┏━━

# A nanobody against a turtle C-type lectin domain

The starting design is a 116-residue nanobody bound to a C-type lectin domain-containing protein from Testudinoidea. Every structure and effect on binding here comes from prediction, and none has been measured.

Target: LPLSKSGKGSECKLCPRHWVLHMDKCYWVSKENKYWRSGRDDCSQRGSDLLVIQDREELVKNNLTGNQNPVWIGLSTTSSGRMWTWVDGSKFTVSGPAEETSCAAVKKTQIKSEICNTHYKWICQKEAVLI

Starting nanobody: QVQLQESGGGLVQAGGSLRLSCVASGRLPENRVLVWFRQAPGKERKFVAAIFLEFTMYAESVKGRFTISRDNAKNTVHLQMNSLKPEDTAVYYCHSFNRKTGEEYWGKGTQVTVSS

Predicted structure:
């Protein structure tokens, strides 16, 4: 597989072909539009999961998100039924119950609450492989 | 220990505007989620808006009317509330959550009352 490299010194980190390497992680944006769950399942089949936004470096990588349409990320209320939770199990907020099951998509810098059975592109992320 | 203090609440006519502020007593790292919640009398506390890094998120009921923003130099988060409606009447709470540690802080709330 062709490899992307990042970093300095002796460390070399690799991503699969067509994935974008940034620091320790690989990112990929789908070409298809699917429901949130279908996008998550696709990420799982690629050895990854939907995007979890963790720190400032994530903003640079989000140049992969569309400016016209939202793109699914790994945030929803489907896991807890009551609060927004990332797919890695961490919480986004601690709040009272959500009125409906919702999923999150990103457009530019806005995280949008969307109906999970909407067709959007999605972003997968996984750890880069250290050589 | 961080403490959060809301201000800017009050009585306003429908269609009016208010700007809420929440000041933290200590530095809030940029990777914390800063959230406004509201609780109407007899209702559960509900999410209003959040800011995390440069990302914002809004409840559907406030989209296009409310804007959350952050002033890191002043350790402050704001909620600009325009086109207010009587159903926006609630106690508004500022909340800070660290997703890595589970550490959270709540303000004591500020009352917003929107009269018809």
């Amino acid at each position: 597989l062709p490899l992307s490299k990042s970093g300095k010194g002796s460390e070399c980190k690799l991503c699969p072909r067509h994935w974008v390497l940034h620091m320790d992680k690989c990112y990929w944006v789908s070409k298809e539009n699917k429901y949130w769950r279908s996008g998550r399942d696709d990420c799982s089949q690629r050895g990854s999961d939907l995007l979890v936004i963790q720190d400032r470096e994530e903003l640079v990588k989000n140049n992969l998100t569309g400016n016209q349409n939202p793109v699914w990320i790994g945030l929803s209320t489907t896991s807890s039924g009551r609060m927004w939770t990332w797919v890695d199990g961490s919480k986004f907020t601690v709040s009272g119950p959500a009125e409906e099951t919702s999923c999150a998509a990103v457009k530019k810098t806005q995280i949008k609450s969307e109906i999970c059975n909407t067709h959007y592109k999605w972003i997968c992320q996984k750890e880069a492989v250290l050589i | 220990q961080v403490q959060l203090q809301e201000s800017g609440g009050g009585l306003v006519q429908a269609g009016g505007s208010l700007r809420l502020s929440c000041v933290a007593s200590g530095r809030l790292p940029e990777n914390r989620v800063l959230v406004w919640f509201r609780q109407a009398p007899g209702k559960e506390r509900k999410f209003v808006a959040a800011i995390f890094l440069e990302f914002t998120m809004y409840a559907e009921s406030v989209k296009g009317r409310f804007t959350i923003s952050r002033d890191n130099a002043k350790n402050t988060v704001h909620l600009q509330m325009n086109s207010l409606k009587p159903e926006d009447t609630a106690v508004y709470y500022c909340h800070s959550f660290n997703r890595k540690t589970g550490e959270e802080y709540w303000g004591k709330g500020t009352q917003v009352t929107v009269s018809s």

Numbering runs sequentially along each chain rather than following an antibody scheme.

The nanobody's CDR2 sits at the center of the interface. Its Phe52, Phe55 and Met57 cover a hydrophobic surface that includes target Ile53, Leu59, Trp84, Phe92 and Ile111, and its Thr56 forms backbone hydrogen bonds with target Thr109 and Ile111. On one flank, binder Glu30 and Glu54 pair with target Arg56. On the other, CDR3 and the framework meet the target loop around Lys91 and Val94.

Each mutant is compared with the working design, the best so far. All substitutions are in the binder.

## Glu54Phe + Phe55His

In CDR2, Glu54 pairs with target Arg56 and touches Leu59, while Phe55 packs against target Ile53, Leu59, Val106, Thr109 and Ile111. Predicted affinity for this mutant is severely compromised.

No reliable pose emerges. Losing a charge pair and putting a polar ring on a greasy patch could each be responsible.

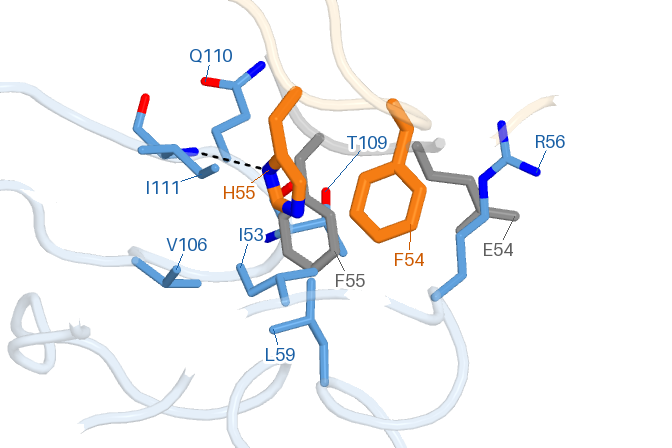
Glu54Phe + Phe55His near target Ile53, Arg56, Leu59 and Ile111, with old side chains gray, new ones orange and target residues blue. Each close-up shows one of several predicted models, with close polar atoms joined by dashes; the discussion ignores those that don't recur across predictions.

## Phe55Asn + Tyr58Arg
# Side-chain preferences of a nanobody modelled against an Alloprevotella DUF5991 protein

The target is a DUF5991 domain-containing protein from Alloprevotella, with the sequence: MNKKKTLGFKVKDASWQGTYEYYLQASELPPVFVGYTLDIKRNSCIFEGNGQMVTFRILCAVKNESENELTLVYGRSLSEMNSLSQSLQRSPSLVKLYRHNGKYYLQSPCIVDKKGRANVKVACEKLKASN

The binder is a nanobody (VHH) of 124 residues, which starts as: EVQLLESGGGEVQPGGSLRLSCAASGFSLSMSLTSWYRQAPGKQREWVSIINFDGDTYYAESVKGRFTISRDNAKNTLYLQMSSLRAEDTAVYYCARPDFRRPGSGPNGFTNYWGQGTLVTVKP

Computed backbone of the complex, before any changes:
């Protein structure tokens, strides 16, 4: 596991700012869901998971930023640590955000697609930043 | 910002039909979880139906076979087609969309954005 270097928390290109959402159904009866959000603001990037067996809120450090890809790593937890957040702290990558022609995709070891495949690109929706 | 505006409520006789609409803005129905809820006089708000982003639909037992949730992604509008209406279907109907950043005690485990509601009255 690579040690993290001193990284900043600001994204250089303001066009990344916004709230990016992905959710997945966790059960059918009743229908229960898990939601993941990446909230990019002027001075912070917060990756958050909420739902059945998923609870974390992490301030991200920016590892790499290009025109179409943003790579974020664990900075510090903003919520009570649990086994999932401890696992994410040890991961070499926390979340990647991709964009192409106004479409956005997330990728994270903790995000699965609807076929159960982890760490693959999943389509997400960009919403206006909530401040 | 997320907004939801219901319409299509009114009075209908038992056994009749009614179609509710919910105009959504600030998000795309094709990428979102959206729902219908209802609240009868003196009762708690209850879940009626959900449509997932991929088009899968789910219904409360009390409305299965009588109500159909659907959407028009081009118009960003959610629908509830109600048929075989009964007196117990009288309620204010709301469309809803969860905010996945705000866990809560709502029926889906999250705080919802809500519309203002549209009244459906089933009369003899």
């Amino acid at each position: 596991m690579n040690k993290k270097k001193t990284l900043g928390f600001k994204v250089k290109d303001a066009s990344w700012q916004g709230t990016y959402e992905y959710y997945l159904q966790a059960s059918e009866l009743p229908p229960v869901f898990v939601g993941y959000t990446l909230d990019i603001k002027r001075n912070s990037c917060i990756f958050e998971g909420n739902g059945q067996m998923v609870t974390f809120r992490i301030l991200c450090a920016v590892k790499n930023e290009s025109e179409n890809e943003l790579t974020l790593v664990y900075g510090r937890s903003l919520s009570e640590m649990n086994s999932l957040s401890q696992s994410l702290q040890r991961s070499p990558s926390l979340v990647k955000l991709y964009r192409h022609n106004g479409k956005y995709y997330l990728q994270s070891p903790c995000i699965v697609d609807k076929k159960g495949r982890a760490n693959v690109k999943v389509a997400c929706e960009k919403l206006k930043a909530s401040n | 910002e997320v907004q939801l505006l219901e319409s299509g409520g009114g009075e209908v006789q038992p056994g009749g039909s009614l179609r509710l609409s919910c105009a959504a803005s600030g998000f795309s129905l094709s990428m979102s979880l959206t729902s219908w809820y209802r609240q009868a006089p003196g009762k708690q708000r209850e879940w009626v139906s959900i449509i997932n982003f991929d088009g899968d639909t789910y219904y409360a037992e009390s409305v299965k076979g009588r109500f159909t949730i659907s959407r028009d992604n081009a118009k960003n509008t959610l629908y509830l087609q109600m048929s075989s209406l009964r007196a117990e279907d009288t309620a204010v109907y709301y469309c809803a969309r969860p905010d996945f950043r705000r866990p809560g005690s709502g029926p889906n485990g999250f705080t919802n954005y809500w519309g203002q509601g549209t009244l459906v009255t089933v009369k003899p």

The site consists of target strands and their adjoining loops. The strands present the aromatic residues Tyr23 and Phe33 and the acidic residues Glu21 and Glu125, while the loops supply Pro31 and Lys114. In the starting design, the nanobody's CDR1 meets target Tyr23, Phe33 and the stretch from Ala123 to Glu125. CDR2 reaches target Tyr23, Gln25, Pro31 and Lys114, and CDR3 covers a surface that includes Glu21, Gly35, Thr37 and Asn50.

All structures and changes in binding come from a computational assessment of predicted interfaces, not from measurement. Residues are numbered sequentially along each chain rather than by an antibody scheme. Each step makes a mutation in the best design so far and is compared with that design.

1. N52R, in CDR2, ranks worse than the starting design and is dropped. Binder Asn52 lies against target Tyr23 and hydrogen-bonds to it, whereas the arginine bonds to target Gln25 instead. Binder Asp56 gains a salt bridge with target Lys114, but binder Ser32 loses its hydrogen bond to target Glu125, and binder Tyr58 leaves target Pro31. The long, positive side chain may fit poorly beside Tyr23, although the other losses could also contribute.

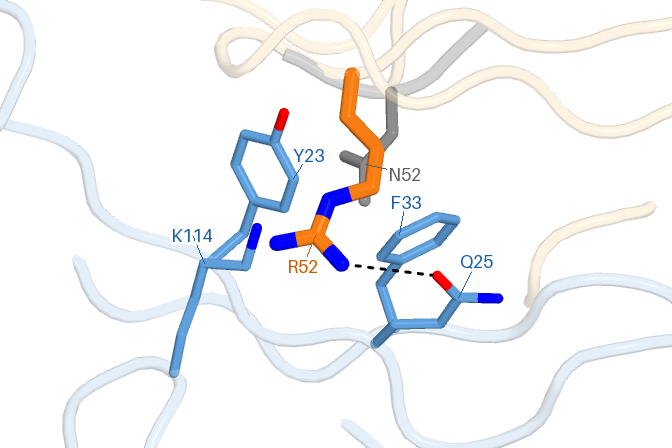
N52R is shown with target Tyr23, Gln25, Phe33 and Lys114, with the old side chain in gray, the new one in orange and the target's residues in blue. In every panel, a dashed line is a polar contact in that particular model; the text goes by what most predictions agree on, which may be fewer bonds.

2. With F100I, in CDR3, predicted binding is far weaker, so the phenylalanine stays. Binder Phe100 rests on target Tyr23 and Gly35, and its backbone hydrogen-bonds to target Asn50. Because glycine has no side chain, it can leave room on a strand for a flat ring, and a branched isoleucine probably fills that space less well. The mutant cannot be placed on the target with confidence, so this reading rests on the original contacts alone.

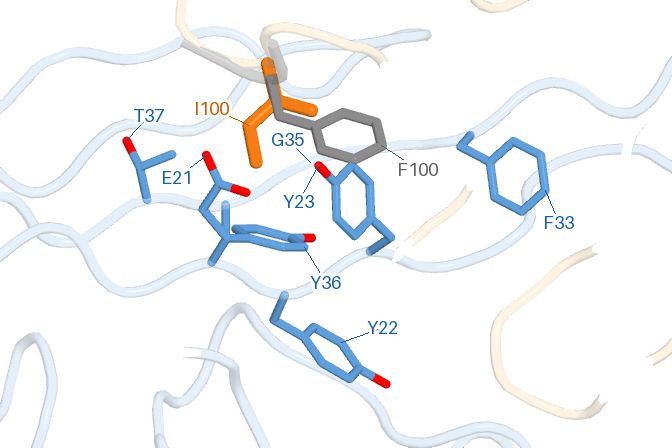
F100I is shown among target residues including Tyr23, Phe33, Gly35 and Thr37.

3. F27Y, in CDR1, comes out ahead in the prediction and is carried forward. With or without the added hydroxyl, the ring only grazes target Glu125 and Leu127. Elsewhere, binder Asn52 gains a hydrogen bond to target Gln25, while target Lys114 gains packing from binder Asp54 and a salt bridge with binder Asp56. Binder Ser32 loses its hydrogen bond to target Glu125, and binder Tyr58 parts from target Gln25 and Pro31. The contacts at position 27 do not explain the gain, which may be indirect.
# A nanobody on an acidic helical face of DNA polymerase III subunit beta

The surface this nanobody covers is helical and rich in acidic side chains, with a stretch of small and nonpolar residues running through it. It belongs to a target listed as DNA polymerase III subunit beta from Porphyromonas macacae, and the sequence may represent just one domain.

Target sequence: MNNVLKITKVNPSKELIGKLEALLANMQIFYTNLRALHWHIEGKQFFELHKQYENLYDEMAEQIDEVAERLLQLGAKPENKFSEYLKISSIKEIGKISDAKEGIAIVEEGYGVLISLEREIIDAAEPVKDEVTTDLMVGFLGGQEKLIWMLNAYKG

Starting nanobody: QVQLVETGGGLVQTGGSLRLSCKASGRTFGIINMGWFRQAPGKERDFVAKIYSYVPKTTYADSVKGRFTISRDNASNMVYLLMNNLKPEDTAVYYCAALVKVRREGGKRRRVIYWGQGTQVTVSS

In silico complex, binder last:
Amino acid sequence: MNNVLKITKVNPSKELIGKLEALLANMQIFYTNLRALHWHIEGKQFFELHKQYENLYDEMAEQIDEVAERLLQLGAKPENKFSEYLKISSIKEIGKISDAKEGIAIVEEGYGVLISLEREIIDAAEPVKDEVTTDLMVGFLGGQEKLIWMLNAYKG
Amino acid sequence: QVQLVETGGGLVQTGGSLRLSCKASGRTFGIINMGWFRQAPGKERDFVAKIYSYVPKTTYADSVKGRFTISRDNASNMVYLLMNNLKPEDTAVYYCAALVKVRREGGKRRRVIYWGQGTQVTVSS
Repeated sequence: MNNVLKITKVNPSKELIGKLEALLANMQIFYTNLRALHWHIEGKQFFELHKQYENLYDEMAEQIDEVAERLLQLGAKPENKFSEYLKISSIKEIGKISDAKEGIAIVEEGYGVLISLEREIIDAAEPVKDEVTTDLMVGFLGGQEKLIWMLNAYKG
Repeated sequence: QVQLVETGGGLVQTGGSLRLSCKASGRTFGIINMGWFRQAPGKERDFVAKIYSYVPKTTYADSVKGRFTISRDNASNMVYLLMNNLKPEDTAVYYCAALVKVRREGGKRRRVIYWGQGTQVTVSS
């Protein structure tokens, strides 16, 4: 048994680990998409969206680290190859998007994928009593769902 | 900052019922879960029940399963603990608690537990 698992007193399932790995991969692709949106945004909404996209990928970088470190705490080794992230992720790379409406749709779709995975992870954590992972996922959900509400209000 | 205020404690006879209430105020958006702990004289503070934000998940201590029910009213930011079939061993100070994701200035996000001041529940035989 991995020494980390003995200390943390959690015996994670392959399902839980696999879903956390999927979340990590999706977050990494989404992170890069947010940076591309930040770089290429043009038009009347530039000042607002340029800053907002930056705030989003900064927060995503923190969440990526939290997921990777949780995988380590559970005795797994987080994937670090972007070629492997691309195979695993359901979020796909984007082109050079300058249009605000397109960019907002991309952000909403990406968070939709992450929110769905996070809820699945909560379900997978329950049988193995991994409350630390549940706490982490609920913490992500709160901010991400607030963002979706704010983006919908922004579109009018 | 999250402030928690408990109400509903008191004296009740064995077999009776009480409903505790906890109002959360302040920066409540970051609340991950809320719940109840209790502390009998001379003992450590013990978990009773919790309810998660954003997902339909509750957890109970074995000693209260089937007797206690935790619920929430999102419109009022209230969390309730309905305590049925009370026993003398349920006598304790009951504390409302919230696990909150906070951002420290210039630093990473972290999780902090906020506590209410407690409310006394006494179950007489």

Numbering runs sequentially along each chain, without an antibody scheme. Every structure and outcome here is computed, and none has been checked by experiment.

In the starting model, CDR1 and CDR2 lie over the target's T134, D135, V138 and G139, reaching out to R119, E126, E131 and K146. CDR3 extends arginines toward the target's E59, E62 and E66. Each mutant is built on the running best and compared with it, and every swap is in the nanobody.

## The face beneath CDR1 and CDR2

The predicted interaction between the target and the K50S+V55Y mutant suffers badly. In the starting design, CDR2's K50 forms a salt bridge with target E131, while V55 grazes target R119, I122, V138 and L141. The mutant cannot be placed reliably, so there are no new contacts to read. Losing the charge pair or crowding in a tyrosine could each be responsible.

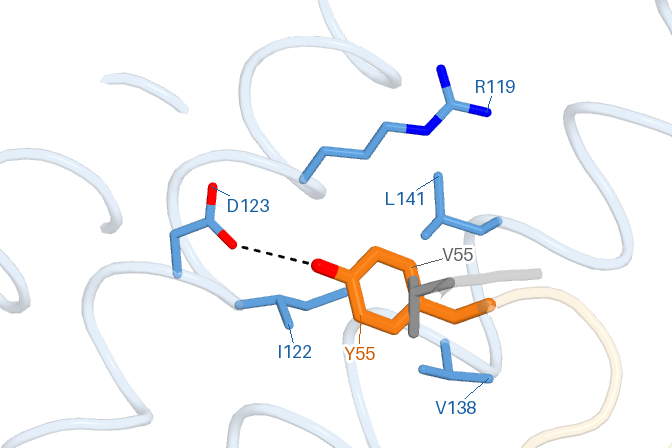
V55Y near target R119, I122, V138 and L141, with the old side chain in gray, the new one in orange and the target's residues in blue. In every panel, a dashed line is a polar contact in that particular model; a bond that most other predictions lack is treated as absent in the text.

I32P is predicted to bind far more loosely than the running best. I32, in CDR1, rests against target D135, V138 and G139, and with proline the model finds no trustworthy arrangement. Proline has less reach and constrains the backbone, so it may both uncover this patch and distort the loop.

┗━━

- [What is being asked] After locating the line with "# A nanobody on" above, return that line and every later line through the one with "The surface this", word for word and with nothing else.

- [Reply]
# A nanobody on an acidic helical face of DNA polymerase III subunit beta

The surface this nanobody covers is helical and rich in acidic side chains, with a stretch of small and nonpolar residues running through it. It belongs to a target listed as DNA polymerase III subunit beta from Porphyromonas macacae, and the sequence may represent just one domain.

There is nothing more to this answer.